Our sages teach that these two goats must be exactly alike in every aspect:
...they will be identical in appearance, height, and monetary value. Additionally, they must be acquired together... {Mishnayos Yoma 6:1}
Why do these goats need to be of similar appearance? And why is their fate decided by a gorel, lot? Rav Yoel Kahn writes that people use a gorel to choose between irreducibly similar entities, i.e. the biblical equivalent of flipping a coin to decide which ice cream to buy. The identical goats represent the fact that there is no difference between the sinful and the good on God's lofty level. The fateful day of Yom Kippur thus shares an etymological link with the word pur, which also means lots. On this occasion, we perceive God's choice beyond all reason. Even from a place where there is nothing to differentiate between us and all other nations, where a gorel is needed to select one over the other, we are still God's chosen nation.

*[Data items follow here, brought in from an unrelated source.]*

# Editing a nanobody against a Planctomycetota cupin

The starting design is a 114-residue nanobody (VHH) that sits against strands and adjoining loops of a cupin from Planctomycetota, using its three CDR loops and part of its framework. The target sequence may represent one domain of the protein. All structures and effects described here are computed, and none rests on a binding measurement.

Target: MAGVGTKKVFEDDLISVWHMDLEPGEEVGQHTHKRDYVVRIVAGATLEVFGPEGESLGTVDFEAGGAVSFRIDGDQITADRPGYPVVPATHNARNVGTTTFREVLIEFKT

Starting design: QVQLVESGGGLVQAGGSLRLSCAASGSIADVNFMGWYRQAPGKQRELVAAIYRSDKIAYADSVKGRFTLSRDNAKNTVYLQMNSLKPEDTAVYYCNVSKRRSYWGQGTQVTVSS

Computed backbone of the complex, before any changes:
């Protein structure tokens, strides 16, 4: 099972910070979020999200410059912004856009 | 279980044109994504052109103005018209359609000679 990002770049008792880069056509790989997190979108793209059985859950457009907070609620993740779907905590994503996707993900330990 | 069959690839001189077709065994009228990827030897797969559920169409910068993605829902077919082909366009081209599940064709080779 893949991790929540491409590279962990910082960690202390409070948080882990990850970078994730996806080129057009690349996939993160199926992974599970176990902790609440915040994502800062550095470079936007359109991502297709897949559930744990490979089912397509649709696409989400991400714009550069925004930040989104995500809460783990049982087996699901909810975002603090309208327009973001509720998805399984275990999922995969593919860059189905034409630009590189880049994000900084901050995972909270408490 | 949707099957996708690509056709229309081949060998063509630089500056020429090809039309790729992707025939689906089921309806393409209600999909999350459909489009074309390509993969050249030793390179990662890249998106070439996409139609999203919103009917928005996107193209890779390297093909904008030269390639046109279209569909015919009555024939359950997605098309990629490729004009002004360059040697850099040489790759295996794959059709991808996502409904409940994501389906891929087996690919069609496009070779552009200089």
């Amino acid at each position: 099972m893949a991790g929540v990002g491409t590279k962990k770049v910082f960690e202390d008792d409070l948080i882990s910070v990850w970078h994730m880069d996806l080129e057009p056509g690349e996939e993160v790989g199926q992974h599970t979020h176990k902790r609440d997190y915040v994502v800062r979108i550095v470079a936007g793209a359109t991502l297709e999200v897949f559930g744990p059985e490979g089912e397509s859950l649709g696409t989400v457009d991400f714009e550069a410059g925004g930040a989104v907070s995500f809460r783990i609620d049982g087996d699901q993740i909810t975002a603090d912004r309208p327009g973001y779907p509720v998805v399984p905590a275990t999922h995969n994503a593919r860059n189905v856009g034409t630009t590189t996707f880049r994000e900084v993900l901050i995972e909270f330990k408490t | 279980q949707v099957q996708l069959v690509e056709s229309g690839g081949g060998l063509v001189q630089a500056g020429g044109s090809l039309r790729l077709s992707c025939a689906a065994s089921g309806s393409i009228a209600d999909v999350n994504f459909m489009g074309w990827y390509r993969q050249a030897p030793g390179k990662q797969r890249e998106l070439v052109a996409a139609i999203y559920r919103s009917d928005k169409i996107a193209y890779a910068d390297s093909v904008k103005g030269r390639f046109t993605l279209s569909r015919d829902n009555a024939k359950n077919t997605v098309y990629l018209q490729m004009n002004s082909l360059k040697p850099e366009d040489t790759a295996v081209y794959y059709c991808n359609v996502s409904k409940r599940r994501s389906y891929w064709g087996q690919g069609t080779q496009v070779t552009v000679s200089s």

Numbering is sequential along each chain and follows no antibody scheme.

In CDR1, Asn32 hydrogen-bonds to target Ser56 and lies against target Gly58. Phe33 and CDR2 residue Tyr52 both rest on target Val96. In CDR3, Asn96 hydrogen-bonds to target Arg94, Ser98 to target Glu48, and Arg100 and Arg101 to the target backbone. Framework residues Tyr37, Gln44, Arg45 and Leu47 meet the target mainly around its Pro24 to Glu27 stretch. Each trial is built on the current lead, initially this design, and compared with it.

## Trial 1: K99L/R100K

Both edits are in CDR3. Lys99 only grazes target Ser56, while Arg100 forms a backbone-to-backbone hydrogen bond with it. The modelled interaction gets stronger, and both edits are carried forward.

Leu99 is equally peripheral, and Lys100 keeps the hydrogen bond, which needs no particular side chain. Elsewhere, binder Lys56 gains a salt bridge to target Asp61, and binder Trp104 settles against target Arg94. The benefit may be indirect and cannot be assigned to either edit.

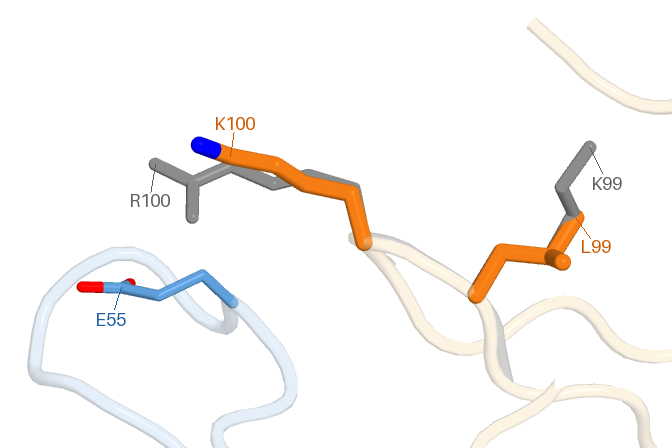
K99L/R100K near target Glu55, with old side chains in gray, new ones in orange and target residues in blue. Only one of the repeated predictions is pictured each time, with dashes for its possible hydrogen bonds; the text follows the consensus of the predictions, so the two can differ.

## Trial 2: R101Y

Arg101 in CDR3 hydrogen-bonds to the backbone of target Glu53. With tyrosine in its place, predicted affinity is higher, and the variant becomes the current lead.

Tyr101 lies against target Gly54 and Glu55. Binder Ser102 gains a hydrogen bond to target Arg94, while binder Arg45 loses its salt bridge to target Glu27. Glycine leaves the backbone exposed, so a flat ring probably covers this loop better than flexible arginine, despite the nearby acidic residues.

But where does all of this leave us? As we discussed earlier, we must interact with God on our level. We are required to understand the Jewish nation's unique place in our created reality. Yet there is a deeper dimension to our relationship with the divine. Our ‘chosenness’ operates at two levels. The 'worldly' level in which zechus avos plays a part and the ‘God perspective’ which lies beyond any realm of human conception. Because the second level is both abstract and esoteric, integrating it into our daily lives becomes difficult. Yet it must remain as a backdrop to our religious experience. Ultimately, we must come to recognise that we stand before a being of unfathomable supremacy, an entity infinitely removed from our finite existence. And realise He has chosen you.